Russia has also benefited from an outflow of insurgents to join jihadist groups in Iraq and Syria in recent years, as these conflicts appear more ‘glamorous’ for would-be jihadists. A significant proportion of these are believed to have died in the Middle East and the government has largely been effective in managing returning foreign fighters. The rise of Iraq and Syria as alternative theatres of conflict also exposed a major fracture within the insurgency, with the divide between those who believed the insurgency should constitute a regional arm of a global jihadist movement, and those who saw it as an independent separatist movement becoming increasingly unbridgeable. This has resulted in large segments of insurgency becoming disorganised and divergent.

Mission accomplished?

Kadyrov’s declaration of victory is likely to be premature. While the Chechen insurgency is undoubtedly not what it once was, insurgents have still mounted a number of small-scale attacks and Russian military operations continue to take place, suggesting a continued insurgent threat. One soldier was killed in a stabbing in Chechnya’s capital of Grozny on 1st January and another three militants were killed by the Russian security forces in two separate incidents throughout December 2020. The Russian security services also prevented at least 41 terror attacks throughout 2020, suggesting a significant intent to carry out attacks, if not the capability of old.

To speak of the end of the threat also discounts the underlying conditions that have underpinned the durability of the insurgency until now. Chechnya remains a deeply disenfranchised region; regional governors are largely viewed as proxies of the federal government, while unrest remains comparatively frequent. Corruption is rife and ethnic Chechens continue to face widespread discrimination at all levels of Russian society. It also remains one of Russia’s poorest regions, with over 50% of Chechens living on less than $1.10 a day and 13.5% of its population living below the poverty line. Another issue to consider is the demographics of the region. Chechnya has a high fertility rate and low median age relative to Russian national averages and the concern is that the generation which fought two large-scale wars against the Russians will gradually be replaced by a younger cohort who have grown up against a backdrop of disenfranchisement, religious radicalism and persistent violations of human rights.

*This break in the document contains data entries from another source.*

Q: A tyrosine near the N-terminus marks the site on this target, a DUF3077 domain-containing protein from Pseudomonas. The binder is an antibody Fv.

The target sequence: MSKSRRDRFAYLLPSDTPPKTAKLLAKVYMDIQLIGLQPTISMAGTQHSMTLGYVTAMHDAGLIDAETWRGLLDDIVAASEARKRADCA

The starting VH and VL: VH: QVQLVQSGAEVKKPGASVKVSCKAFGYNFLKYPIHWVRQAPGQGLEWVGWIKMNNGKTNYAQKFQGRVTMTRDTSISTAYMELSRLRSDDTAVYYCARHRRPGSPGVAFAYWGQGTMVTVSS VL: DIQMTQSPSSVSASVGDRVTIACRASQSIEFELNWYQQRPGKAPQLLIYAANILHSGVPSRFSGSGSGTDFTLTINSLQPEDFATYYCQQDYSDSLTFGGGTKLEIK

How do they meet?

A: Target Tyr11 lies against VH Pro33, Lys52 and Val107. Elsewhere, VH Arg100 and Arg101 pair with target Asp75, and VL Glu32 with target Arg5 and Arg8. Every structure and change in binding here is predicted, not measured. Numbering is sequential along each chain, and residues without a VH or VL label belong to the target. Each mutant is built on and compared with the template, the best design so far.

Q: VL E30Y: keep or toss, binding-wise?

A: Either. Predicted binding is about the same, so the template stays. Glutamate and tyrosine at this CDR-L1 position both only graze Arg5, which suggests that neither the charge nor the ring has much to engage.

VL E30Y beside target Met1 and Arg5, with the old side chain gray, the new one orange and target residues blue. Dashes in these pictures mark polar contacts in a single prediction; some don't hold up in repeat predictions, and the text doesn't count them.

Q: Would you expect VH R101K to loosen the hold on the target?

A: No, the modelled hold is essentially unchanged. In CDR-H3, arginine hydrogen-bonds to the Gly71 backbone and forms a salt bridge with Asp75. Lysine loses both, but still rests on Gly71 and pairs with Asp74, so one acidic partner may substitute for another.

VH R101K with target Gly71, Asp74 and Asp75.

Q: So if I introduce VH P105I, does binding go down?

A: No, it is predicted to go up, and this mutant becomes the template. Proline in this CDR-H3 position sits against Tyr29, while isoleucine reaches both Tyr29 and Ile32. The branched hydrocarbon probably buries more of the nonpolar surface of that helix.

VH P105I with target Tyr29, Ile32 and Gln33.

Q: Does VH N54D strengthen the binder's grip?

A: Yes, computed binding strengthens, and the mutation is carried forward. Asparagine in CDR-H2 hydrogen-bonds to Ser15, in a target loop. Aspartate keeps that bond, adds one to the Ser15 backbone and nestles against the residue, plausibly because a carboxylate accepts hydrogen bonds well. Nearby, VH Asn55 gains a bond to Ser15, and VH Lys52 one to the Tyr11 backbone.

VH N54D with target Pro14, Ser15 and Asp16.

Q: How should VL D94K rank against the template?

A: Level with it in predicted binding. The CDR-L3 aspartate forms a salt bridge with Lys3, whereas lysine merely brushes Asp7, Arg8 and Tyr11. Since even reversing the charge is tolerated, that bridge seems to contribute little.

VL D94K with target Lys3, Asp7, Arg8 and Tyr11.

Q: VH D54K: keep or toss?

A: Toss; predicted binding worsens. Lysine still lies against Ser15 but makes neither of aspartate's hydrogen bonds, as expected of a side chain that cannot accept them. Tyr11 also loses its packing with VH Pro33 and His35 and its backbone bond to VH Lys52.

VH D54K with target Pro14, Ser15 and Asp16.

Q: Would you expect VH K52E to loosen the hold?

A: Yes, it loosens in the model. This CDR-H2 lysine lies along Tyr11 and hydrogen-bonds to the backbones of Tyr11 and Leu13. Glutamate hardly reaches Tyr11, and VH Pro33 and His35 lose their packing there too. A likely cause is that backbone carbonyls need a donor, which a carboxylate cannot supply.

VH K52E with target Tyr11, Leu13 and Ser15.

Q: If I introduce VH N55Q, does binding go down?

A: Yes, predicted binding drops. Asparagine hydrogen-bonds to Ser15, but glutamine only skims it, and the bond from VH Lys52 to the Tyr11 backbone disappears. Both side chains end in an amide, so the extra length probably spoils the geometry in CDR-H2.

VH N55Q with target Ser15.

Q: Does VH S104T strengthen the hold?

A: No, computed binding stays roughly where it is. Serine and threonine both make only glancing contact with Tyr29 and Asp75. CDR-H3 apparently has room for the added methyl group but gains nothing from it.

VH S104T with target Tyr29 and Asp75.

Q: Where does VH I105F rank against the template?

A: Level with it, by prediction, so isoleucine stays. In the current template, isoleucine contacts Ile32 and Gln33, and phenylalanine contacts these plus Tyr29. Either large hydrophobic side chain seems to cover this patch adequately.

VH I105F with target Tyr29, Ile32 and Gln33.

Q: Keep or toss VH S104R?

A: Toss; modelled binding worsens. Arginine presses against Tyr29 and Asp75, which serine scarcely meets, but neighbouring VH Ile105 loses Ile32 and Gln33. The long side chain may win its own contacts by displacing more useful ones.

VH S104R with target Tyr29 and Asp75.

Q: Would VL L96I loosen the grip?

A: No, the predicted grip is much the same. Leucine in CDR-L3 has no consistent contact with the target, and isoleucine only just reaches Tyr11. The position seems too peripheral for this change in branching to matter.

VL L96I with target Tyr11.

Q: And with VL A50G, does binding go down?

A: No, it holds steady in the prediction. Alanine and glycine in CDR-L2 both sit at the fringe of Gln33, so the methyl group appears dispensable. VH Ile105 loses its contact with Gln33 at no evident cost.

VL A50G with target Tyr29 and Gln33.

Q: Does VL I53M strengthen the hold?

Ironically, the government’s approach – which has up to this point inflicted significant damage on the insurgency – may end up perpetuating it over the longer-term by strengthening its support base and confirming insurgent narratives of injustice towards ethnic Chechens, particularly among younger groups.The Chechen insurgency may be down, but not out, with continued potential to mount attacks in both the North Caucasus and Russia in the coming months. A true ‘victory’ will require far more than just force.